Exercise instructions: Reading the records below, count the lines in which the string "Student" appears; write the number only.
───── Information shown
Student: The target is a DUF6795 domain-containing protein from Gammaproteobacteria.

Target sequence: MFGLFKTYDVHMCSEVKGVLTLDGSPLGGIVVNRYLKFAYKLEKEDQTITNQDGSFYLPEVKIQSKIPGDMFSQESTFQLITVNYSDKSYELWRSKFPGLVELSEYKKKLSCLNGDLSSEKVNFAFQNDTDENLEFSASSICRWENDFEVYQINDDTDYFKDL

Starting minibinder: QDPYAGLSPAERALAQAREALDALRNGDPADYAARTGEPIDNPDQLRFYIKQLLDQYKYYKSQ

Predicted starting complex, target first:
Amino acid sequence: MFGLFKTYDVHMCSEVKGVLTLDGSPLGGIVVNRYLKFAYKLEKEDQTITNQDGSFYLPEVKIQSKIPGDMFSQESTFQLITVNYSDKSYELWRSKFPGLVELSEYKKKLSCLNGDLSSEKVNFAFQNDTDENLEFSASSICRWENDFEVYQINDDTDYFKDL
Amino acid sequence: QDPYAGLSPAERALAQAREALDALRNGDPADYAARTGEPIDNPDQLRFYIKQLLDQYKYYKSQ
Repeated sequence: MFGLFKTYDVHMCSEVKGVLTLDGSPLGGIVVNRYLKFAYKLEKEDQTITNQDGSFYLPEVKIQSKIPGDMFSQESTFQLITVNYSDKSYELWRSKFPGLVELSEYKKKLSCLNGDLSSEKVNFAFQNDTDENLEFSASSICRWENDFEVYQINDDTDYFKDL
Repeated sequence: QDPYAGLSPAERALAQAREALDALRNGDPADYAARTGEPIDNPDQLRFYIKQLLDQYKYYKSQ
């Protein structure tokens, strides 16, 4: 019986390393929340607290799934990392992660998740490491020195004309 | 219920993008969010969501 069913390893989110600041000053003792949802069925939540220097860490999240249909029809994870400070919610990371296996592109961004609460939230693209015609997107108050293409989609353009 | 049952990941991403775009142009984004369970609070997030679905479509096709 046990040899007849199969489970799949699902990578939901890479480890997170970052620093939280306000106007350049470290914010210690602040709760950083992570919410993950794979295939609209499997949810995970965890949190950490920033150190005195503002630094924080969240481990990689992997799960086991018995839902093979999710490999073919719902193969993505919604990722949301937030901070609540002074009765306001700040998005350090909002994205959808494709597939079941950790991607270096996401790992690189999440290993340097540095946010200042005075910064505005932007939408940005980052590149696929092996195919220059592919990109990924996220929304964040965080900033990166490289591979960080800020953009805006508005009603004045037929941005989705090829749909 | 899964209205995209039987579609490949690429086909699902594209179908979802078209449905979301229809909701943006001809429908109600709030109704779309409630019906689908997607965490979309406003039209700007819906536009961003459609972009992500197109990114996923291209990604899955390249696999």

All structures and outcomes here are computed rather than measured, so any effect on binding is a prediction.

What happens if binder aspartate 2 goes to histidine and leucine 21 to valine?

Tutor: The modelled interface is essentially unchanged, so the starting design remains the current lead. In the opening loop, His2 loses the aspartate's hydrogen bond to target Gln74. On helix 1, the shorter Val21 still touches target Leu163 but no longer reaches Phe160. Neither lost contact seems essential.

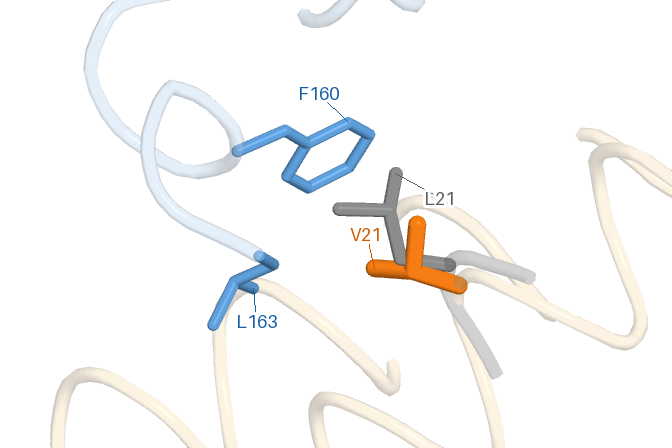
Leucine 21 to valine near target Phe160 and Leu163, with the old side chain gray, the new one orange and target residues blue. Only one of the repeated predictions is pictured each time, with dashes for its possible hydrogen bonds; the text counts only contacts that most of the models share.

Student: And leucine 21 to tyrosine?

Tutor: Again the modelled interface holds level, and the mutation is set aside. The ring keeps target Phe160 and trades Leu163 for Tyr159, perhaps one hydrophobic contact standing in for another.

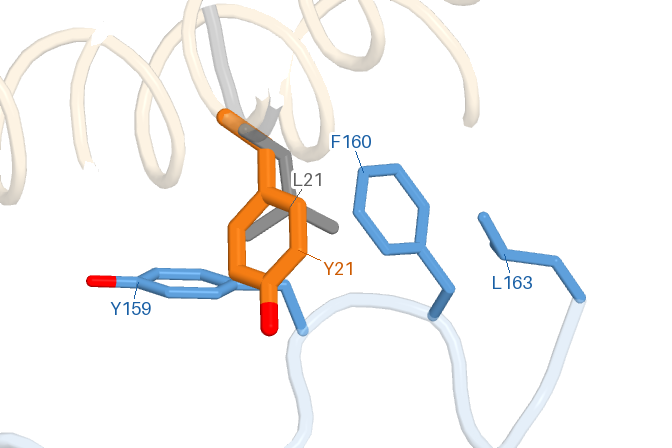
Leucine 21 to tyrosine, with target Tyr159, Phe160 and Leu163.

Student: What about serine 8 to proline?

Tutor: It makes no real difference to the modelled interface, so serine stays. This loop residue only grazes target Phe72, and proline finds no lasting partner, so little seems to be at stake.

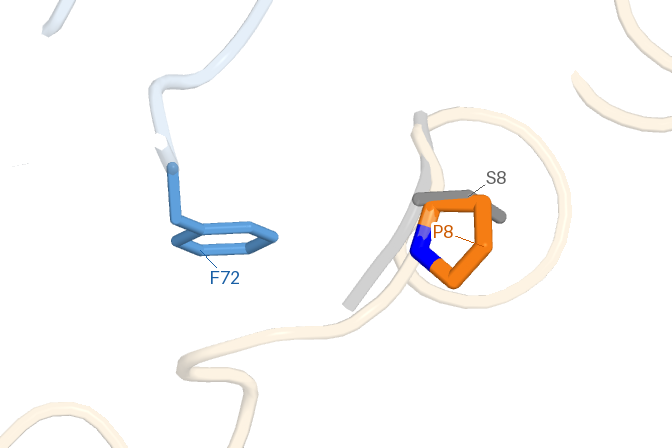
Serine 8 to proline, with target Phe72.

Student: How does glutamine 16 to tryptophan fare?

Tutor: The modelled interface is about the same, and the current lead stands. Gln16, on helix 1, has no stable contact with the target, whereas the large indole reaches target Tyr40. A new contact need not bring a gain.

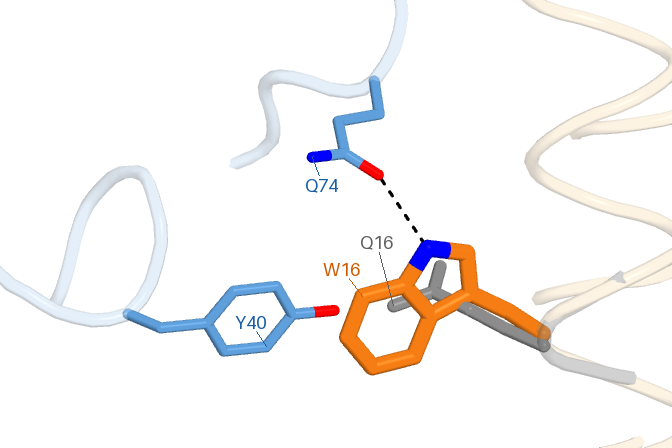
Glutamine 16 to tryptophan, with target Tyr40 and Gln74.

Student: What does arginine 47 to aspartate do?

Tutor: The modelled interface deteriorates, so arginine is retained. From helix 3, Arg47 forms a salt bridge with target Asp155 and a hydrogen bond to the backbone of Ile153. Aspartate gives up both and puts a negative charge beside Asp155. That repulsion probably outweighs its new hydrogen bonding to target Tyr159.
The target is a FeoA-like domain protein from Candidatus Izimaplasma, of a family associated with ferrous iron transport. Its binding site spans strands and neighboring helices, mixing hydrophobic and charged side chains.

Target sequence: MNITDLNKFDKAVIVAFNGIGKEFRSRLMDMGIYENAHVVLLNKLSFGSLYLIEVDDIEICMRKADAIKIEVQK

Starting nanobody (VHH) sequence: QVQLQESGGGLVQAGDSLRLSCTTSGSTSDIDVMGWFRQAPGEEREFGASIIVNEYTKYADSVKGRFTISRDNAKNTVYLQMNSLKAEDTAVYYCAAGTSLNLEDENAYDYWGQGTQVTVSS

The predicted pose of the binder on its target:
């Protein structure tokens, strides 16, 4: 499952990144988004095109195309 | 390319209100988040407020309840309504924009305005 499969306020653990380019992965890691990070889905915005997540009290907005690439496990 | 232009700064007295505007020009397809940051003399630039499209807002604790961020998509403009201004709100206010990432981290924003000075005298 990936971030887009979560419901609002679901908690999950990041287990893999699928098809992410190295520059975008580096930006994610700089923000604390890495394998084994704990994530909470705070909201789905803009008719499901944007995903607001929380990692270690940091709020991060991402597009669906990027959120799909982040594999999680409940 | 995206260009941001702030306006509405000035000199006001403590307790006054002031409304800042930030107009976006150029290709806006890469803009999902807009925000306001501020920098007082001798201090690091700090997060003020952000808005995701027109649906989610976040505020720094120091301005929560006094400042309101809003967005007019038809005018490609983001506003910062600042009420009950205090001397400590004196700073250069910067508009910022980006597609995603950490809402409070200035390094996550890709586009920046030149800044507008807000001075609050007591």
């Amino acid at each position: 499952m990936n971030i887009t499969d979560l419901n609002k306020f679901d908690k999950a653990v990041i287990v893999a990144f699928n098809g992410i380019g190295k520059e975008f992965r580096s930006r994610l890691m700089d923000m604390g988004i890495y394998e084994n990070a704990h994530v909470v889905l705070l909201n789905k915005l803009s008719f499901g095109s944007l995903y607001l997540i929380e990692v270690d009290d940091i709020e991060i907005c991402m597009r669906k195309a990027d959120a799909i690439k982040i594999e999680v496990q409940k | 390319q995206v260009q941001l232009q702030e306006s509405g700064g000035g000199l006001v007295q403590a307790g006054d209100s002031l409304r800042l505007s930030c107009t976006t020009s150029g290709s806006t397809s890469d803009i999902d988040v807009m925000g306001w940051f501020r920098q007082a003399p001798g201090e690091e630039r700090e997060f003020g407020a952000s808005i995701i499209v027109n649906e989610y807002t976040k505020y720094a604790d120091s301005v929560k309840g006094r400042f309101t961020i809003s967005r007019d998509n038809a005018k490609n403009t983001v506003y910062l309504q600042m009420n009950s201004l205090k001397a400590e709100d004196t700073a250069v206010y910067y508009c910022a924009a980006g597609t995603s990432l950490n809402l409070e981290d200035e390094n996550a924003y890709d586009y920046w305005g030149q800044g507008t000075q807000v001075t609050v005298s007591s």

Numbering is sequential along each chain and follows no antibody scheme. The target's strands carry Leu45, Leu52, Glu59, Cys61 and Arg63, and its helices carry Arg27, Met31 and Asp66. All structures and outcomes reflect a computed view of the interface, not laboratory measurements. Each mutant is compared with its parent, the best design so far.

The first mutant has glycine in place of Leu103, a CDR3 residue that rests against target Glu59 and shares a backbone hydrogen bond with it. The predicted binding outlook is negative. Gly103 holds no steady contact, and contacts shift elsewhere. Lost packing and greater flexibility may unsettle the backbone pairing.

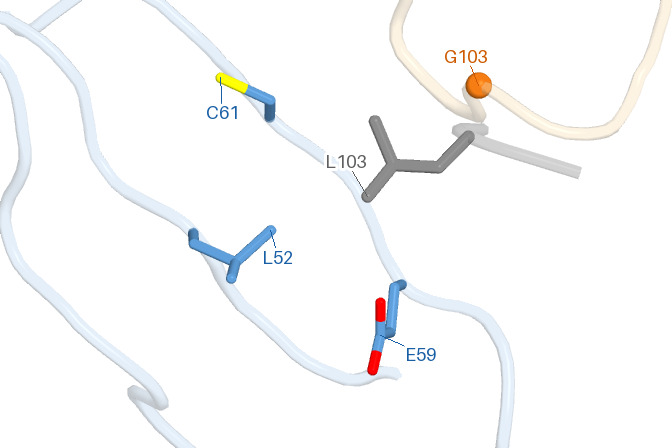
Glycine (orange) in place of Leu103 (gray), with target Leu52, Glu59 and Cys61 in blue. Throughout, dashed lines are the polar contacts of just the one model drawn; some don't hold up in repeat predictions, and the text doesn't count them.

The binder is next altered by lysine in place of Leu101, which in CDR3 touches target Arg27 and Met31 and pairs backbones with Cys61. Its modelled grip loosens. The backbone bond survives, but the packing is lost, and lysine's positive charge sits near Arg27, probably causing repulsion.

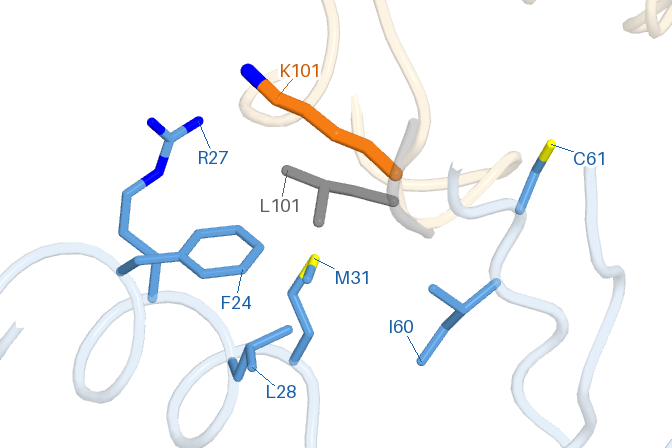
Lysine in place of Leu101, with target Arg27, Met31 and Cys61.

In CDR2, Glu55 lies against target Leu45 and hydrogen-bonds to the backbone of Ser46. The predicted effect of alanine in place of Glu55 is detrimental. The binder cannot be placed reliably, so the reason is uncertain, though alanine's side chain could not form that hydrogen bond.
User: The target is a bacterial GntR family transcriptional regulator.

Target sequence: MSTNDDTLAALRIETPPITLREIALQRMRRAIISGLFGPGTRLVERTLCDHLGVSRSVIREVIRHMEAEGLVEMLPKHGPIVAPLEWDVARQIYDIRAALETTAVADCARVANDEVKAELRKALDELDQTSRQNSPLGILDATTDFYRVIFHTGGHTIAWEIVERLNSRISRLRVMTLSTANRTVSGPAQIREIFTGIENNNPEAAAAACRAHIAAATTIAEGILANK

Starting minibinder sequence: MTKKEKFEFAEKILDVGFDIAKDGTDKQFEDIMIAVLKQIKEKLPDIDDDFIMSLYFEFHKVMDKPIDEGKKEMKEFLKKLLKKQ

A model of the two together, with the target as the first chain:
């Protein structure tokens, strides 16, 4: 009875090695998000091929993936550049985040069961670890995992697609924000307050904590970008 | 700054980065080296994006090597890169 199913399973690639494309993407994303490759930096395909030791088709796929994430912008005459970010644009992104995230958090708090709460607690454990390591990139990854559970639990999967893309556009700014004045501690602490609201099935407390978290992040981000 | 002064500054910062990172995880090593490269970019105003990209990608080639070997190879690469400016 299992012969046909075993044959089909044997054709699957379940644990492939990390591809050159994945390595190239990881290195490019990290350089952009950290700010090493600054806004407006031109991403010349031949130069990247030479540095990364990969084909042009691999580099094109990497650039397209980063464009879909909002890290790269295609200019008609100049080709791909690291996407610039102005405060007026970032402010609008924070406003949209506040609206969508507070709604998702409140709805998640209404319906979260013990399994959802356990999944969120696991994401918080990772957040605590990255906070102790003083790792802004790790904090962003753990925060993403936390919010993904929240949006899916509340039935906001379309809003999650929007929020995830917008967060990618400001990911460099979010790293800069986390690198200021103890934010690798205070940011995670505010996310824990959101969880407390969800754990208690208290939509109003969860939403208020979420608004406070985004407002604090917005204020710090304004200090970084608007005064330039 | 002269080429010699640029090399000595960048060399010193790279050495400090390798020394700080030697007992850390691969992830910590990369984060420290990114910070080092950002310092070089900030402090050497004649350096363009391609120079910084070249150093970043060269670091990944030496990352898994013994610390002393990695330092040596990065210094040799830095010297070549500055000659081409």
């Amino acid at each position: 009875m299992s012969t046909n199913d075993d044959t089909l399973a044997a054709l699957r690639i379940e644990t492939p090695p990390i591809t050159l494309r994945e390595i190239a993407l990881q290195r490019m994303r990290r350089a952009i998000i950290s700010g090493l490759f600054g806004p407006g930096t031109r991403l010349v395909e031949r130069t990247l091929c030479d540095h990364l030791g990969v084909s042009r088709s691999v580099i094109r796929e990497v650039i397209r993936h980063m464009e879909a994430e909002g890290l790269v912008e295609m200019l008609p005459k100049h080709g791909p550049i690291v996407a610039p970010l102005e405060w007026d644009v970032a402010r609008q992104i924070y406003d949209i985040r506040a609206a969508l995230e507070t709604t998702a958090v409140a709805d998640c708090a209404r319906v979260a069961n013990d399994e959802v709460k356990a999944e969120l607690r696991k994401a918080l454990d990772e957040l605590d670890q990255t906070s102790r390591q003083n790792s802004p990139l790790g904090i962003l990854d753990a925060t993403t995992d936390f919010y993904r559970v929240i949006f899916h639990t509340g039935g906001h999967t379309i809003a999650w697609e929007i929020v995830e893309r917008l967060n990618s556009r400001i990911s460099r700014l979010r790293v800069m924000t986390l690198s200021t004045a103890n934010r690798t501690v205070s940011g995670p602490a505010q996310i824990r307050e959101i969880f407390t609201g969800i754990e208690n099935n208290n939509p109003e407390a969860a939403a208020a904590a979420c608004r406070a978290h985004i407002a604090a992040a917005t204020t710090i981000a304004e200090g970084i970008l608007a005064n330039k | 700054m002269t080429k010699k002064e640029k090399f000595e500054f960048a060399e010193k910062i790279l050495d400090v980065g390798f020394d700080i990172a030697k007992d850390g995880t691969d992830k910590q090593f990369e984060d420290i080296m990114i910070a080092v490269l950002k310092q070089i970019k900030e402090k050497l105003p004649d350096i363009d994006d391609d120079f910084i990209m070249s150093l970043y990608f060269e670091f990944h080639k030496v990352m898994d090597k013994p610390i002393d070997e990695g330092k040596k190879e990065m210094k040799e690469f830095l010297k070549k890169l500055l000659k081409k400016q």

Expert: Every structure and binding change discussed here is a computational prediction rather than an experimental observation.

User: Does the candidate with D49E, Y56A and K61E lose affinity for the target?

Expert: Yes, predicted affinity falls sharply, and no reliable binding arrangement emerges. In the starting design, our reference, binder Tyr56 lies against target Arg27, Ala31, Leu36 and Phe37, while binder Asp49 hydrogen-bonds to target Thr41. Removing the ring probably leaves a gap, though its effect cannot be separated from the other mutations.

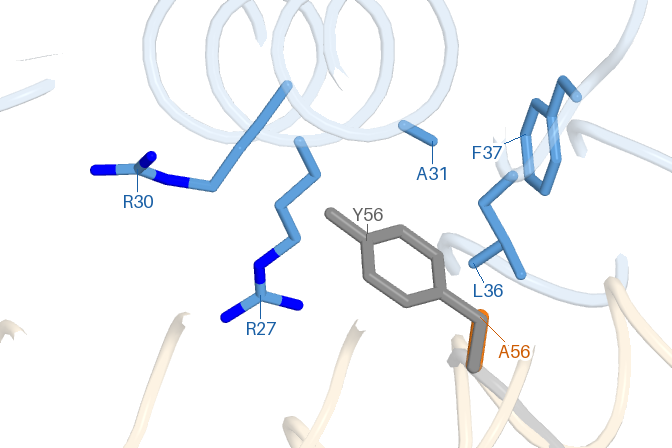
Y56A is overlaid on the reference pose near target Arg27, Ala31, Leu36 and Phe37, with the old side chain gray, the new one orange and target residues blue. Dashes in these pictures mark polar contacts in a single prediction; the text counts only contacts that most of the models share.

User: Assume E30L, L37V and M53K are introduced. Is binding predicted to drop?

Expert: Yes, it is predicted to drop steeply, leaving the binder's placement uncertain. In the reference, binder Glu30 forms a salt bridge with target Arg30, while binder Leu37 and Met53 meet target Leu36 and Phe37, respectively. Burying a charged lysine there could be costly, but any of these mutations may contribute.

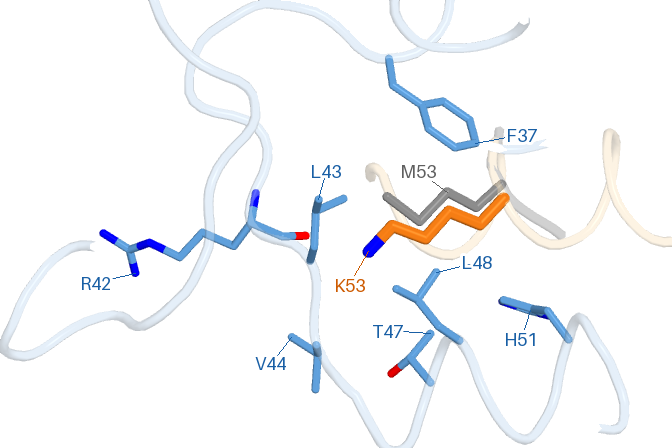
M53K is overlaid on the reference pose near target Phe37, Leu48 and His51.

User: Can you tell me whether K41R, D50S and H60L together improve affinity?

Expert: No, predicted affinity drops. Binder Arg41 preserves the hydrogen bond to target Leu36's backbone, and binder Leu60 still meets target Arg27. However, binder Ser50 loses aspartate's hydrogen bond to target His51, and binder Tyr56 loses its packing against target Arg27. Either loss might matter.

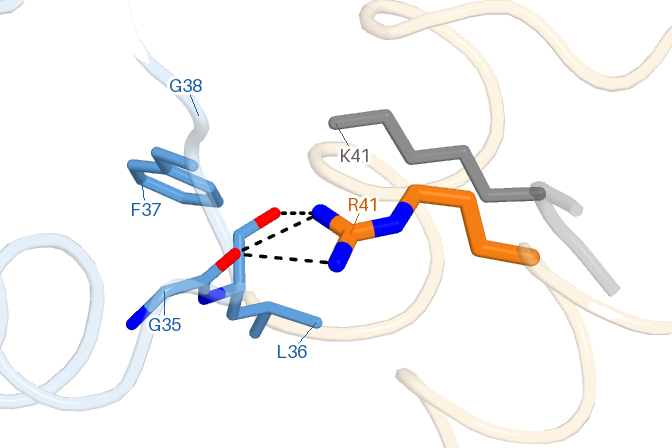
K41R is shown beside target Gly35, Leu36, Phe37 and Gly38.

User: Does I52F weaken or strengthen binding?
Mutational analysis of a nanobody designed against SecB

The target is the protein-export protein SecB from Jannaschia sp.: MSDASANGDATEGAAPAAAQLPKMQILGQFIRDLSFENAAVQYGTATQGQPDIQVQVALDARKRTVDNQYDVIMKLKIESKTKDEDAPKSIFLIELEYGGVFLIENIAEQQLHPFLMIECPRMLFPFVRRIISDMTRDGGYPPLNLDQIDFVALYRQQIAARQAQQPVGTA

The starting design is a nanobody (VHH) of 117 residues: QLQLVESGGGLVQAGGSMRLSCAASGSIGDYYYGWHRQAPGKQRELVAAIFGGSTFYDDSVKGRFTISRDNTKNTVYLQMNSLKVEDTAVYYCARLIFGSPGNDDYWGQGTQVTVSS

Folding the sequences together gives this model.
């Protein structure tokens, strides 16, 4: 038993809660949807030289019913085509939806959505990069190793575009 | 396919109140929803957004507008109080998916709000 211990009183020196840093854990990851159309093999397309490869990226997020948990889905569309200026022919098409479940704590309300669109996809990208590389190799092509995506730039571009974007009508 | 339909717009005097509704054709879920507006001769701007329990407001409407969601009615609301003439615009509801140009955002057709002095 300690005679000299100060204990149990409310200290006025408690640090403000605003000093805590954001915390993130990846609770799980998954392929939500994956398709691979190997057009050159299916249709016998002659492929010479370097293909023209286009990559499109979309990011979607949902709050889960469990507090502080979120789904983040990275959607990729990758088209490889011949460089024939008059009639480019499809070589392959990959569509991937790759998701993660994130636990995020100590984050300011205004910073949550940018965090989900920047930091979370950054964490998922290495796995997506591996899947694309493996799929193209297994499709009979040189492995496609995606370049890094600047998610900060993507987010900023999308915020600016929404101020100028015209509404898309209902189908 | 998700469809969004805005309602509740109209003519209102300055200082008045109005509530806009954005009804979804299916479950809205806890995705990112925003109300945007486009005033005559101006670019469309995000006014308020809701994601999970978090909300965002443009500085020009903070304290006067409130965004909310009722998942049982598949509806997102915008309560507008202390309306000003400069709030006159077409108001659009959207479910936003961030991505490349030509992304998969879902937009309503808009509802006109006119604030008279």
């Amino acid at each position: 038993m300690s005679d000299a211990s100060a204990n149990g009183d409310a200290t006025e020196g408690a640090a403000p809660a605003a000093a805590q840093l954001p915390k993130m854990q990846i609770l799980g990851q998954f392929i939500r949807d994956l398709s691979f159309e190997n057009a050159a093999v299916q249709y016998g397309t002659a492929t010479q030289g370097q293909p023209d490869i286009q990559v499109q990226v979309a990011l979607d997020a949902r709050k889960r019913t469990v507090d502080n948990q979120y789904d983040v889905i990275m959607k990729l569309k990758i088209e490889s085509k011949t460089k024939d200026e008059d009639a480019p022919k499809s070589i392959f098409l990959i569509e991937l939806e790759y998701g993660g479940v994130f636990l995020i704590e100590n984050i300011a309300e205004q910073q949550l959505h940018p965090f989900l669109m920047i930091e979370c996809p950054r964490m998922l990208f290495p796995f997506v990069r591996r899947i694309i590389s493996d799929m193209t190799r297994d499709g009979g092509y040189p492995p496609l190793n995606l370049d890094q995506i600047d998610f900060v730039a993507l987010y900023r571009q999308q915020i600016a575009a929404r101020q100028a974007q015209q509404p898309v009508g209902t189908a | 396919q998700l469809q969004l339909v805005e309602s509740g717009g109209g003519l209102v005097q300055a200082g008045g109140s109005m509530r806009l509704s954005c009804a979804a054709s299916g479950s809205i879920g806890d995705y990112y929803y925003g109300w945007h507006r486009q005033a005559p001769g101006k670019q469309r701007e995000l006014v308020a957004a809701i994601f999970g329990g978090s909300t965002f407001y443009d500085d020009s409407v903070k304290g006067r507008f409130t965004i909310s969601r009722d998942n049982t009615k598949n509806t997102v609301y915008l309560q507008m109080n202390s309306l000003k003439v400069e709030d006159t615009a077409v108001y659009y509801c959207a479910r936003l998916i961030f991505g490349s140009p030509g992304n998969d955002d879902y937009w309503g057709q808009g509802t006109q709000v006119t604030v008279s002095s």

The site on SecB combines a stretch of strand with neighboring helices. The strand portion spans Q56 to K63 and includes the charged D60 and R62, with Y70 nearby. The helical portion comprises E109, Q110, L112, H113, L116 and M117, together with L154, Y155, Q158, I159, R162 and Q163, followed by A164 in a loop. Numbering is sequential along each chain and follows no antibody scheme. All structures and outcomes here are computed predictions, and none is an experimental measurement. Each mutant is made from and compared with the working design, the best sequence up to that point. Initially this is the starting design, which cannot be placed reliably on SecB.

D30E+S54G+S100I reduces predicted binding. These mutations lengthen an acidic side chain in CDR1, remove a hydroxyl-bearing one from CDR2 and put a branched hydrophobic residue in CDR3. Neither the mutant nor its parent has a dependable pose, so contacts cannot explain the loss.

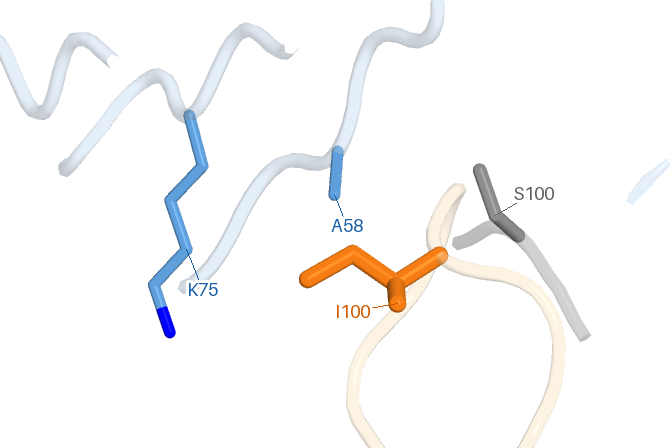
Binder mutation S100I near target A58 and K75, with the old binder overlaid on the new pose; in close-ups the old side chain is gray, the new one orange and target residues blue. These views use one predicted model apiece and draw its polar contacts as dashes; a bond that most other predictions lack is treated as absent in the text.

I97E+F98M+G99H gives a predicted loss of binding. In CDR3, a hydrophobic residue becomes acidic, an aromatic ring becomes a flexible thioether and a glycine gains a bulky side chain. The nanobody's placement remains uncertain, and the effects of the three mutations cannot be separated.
──────────
Reply to the task: 5